Search the entries below for the string "changes" and copy the lines that hold it.

═════ Source information ═════

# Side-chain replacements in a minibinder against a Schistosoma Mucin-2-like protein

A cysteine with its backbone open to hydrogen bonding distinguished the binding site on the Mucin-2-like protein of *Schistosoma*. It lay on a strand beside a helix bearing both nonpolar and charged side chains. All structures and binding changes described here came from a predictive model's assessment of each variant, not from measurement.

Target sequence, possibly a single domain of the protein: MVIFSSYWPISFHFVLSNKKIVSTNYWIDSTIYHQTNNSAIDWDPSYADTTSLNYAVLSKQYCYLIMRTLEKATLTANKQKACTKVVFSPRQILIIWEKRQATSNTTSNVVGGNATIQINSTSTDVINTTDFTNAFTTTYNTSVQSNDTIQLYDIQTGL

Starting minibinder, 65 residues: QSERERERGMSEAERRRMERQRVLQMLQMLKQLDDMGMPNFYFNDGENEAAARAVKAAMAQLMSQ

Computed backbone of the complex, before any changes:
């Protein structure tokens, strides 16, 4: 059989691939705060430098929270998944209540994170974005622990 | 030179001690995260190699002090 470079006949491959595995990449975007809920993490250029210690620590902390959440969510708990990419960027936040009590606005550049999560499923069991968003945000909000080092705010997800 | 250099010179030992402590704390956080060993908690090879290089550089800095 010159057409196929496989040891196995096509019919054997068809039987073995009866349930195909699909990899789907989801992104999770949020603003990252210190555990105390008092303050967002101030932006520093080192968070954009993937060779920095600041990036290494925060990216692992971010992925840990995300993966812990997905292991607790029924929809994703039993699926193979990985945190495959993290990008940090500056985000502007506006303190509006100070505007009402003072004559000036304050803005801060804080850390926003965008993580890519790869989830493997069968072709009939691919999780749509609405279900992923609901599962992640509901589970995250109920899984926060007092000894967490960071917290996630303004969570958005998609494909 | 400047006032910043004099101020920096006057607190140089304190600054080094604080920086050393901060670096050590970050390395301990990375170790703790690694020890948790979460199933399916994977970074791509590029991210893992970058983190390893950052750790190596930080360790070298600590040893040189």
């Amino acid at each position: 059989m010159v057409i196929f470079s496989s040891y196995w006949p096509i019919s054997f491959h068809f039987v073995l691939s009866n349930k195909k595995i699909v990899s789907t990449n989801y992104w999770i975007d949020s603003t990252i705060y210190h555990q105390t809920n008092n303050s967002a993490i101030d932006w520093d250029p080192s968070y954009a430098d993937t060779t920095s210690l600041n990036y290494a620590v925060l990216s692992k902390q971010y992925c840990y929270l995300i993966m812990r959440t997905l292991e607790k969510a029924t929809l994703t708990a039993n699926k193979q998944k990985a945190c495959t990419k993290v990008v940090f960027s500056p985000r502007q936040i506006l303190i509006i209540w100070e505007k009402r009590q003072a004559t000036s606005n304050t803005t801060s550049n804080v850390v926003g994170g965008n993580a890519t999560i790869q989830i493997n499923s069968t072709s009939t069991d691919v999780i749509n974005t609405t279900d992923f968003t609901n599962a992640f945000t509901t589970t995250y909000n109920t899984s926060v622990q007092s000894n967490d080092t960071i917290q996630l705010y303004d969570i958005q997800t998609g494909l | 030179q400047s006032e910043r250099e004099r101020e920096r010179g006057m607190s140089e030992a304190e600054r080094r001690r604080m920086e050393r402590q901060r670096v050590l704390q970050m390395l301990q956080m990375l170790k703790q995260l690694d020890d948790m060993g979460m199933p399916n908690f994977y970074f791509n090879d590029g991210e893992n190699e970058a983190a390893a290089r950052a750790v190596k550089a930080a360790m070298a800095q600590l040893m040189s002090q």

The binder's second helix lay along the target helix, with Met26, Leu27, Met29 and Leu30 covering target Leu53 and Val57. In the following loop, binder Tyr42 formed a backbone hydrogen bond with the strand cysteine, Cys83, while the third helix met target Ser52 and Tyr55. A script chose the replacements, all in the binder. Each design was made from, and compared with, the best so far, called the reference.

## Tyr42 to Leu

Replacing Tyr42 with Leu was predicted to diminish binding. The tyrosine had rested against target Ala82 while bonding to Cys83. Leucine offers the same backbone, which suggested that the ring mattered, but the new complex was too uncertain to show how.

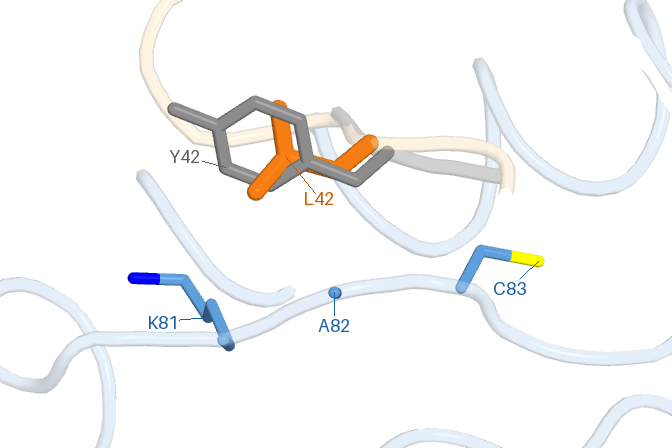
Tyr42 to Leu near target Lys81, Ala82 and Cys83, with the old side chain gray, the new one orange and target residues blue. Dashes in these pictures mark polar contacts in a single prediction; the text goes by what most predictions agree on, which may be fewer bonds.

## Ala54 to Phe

═════

- **Task result**:
A cysteine with its backbone open to hydrogen bonding distinguished the binding site on the Mucin-2-like protein of *Schistosoma*. It lay on a strand beside a helix bearing both nonpolar and charged side chains. All structures and binding changes described here came from a predictive model's assessment of each variant, not from measurement.
Computed backbone of the complex, before any changes:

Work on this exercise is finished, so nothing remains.